## [YOUR INSTRUCTIONS]
Write out the data below in full, please. Keep every character as given.

.....

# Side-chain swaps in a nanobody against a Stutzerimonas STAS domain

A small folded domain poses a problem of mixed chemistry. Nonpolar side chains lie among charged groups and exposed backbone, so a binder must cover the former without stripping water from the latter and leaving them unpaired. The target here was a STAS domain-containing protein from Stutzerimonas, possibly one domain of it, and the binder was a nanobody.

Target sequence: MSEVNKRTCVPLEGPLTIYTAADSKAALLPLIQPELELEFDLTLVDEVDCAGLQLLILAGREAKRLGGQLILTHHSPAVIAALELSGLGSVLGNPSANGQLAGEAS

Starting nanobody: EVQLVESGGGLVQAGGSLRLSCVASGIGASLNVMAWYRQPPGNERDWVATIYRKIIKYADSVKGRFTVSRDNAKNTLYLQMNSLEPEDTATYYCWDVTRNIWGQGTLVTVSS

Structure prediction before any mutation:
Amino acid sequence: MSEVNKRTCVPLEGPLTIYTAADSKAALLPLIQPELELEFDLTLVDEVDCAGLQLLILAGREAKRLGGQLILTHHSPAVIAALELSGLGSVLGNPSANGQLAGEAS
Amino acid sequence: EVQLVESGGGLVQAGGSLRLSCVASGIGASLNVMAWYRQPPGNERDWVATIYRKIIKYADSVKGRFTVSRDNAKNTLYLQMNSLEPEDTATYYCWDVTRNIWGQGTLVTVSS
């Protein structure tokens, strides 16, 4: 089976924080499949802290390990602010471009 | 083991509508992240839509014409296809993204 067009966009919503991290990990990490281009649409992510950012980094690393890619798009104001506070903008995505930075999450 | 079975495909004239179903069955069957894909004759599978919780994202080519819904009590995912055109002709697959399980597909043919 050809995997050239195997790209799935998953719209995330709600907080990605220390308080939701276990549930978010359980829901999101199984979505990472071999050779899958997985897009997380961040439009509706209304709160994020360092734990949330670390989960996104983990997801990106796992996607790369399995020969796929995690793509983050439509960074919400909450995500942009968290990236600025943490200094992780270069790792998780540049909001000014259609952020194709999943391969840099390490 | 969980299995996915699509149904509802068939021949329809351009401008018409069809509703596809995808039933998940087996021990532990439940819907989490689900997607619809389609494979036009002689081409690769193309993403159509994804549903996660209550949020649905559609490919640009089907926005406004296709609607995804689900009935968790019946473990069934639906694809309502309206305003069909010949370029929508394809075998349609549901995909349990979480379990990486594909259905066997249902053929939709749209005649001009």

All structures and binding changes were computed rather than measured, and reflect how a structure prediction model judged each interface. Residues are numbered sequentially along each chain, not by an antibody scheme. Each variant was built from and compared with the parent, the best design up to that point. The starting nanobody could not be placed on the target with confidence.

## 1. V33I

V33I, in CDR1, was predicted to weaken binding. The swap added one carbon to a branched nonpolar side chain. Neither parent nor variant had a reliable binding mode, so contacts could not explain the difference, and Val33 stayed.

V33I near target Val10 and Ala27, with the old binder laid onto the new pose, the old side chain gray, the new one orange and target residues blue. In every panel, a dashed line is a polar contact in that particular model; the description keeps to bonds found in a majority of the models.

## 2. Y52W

.....

## [SOLUTION BELOW]
# Side-chain swaps in a nanobody against a Stutzerimonas STAS domain

A small folded domain poses a problem of mixed chemistry. Nonpolar side chains lie among charged groups and exposed backbone, so a binder must cover the former without stripping water from the latter and leaving them unpaired. The target here was a STAS domain-containing protein from Stutzerimonas, possibly one domain of it, and the binder was a nanobody.

Target sequence: MSEVNKRTCVPLEGPLTIYTAADSKAALLPLIQPELELEFDLTLVDEVDCAGLQLLILAGREAKRLGGQLILTHHSPAVIAALELSGLGSVLGNPSANGQLAGEAS

Starting nanobody: EVQLVESGGGLVQAGGSLRLSCVASGIGASLNVMAWYRQPPGNERDWVATIYRKIIKYADSVKGRFTVSRDNAKNTLYLQMNSLEPEDTATYYCWDVTRNIWGQGTLVTVSS

Structure prediction before any mutation:
Amino acid sequence: MSEVNKRTCVPLEGPLTIYTAADSKAALLPLIQPELELEFDLTLVDEVDCAGLQLLILAGREAKRLGGQLILTHHSPAVIAALELSGLGSVLGNPSANGQLAGEAS
Amino acid sequence: EVQLVESGGGLVQAGGSLRLSCVASGIGASLNVMAWYRQPPGNERDWVATIYRKIIKYADSVKGRFTVSRDNAKNTLYLQMNSLEPEDTATYYCWDVTRNIWGQGTLVTVSS
């Protein structure tokens, strides 16, 4: 089976924080499949802290390990602010471009 | 083991509508992240839509014409296809993204 067009966009919503991290990990990490281009649409992510950012980094690393890619798009104001506070903008995505930075999450 | 079975495909004239179903069955069957894909004759599978919780994202080519819904009590995912055109002709697959399980597909043919 050809995997050239195997790209799935998953719209995330709600907080990605220390308080939701276990549930978010359980829901999101199984979505990472071999050779899958997985897009997380961040439009509706209304709160994020360092734990949330670390989960996104983990997801990106796992996607790369399995020969796929995690793509983050439509960074919400909450995500942009968290990236600025943490200094992780270069790792998780540049909001000014259609952020194709999943391969840099390490 | 969980299995996915699509149904509802068939021949329809351009401008018409069809509703596809995808039933998940087996021990532990439940819907989490689900997607619809389609494979036009002689081409690769193309993403159509994804549903996660209550949020649905559609490919640009089907926005406004296709609607995804689900009935968790019946473990069934639906694809309502309206305003069909010949370029929508394809075998349609549901995909349990979480379990990486594909259905066997249902053929939709749209005649001009």

All structures and binding changes were computed rather than measured, and reflect how a structure prediction model judged each interface. Residues are numbered sequentially along each chain, not by an antibody scheme. Each variant was built from and compared with the parent, the best design up to that point. The starting nanobody could not be placed on the target with confidence.

## 1. V33I

V33I, in CDR1, was predicted to weaken binding. The swap added one carbon to a branched nonpolar side chain. Neither parent nor variant had a reliable binding mode, so contacts could not explain the difference, and Val33 stayed.

V33I near target Val10 and Ala27, with the old binder laid onto the new pose, the old side chain gray, the new one orange and target residues blue. In every panel, a dashed line is a polar contact in that particular model; the description keeps to bonds found in a majority of the models.

## 2. Y52W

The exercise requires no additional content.